RBP2‐H1/JARID1B is a transcriptional regulator with a tumor suppressive potential in melanoma cells

The RBP2‐H1/JARID1B nuclear protein belongs to the ARID family of DNA‐binding proteins and is a potential tumor suppressor that is lost during melanoma development. As we have recently shown, one physiological function of RBP2‐H1/JARID1B is to exert cell cycle control via maintenance of active retinoblastoma protein. We now add new evidence that RBP2‐H1/JARID1B can also directly regulate gene transcription in a reporter assay system, either alone or as part of a multimolecular complex together with the developmental transcription factors FOXG1b and PAX9. In melanoma cells, chromatin immunoprecipitation combined with promoter chip analysis (ChIP‐on‐chip) suggests a direct binding of re‐expressed RBP2‐H1/JARID1B to a multitude of human regulatory chromosomal elements (promoters, enhancers and introns).
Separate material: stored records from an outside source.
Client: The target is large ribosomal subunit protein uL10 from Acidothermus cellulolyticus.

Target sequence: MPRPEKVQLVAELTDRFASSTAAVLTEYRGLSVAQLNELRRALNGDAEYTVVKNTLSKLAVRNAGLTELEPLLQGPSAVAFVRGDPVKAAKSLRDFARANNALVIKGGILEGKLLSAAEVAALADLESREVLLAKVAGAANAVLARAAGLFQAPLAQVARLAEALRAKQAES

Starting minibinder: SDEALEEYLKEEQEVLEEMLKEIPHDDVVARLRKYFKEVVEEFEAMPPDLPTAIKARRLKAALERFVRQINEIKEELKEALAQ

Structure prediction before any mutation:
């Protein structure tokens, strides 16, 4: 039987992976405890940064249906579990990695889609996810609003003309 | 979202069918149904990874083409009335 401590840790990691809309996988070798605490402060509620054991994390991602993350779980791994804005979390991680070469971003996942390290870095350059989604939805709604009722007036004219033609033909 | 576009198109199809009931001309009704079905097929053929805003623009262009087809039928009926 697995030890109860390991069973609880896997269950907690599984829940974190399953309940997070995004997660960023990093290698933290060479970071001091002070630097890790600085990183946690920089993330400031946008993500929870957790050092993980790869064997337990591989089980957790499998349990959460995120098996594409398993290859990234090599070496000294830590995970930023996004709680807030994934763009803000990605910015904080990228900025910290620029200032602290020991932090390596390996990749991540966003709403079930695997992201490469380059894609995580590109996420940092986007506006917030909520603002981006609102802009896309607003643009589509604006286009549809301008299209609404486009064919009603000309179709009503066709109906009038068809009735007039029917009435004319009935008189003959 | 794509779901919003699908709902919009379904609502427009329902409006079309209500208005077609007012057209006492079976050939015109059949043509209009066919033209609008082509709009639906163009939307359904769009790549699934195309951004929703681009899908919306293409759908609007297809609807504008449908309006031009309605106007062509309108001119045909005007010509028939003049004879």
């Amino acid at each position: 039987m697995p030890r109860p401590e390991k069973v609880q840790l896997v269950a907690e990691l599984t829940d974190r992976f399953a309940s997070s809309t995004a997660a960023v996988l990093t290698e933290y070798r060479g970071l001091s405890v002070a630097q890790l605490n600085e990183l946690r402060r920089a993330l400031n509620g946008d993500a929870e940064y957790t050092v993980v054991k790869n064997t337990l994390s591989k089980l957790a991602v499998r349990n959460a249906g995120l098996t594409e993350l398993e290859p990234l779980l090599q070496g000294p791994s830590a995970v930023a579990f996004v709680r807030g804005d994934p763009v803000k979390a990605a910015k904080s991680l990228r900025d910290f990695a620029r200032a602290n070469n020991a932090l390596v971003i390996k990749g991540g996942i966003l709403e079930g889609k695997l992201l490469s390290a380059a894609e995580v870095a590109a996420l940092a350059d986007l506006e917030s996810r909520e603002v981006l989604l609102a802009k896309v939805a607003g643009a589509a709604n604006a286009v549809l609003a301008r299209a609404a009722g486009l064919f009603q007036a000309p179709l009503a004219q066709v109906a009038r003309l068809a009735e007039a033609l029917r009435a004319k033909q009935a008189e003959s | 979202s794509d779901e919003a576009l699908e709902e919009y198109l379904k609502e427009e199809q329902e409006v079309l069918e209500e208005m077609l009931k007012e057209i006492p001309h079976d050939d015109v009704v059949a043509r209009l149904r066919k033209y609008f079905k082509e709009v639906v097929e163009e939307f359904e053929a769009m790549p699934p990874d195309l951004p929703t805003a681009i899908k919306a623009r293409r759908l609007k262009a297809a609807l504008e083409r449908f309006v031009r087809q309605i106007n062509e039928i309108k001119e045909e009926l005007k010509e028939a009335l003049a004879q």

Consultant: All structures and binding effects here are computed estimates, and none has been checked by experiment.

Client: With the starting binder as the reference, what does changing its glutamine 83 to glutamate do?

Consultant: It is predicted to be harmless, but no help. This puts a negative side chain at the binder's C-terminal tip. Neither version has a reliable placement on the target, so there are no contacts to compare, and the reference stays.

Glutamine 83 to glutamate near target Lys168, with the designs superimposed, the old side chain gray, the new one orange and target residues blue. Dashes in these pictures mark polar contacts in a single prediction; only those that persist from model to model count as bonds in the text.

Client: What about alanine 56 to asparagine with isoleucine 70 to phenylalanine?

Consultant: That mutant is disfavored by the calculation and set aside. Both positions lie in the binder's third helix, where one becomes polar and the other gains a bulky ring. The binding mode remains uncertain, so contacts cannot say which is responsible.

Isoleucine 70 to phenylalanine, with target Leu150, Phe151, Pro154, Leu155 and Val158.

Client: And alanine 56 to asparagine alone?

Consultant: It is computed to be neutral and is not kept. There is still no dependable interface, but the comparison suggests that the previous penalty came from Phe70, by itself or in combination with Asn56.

Among those, a set of 23 genes, including the melanoma relevant genes CDK6 and JAG‐1 could be confirmed by cDNA microarray analyses to be differentially expressed after RBP2‐H1/JARID1B re‐expression. In contrast, in nonmelanoma HEK 293 cells, RBP2‐H1/JARID1B overexpression only evokes a minor transcriptional response in cDNA microarray analyses. Because the transcriptional regulation in melanoma cells is accompanied by an inhibition of proliferation, an increase in caspase activity and a partial cell cycle arrest in G1/0, our data support an anti‐tumorigenic role of RBP2‐H1/JARID1B in melanocytic cells. © 2007 Wiley‐Liss, Inc.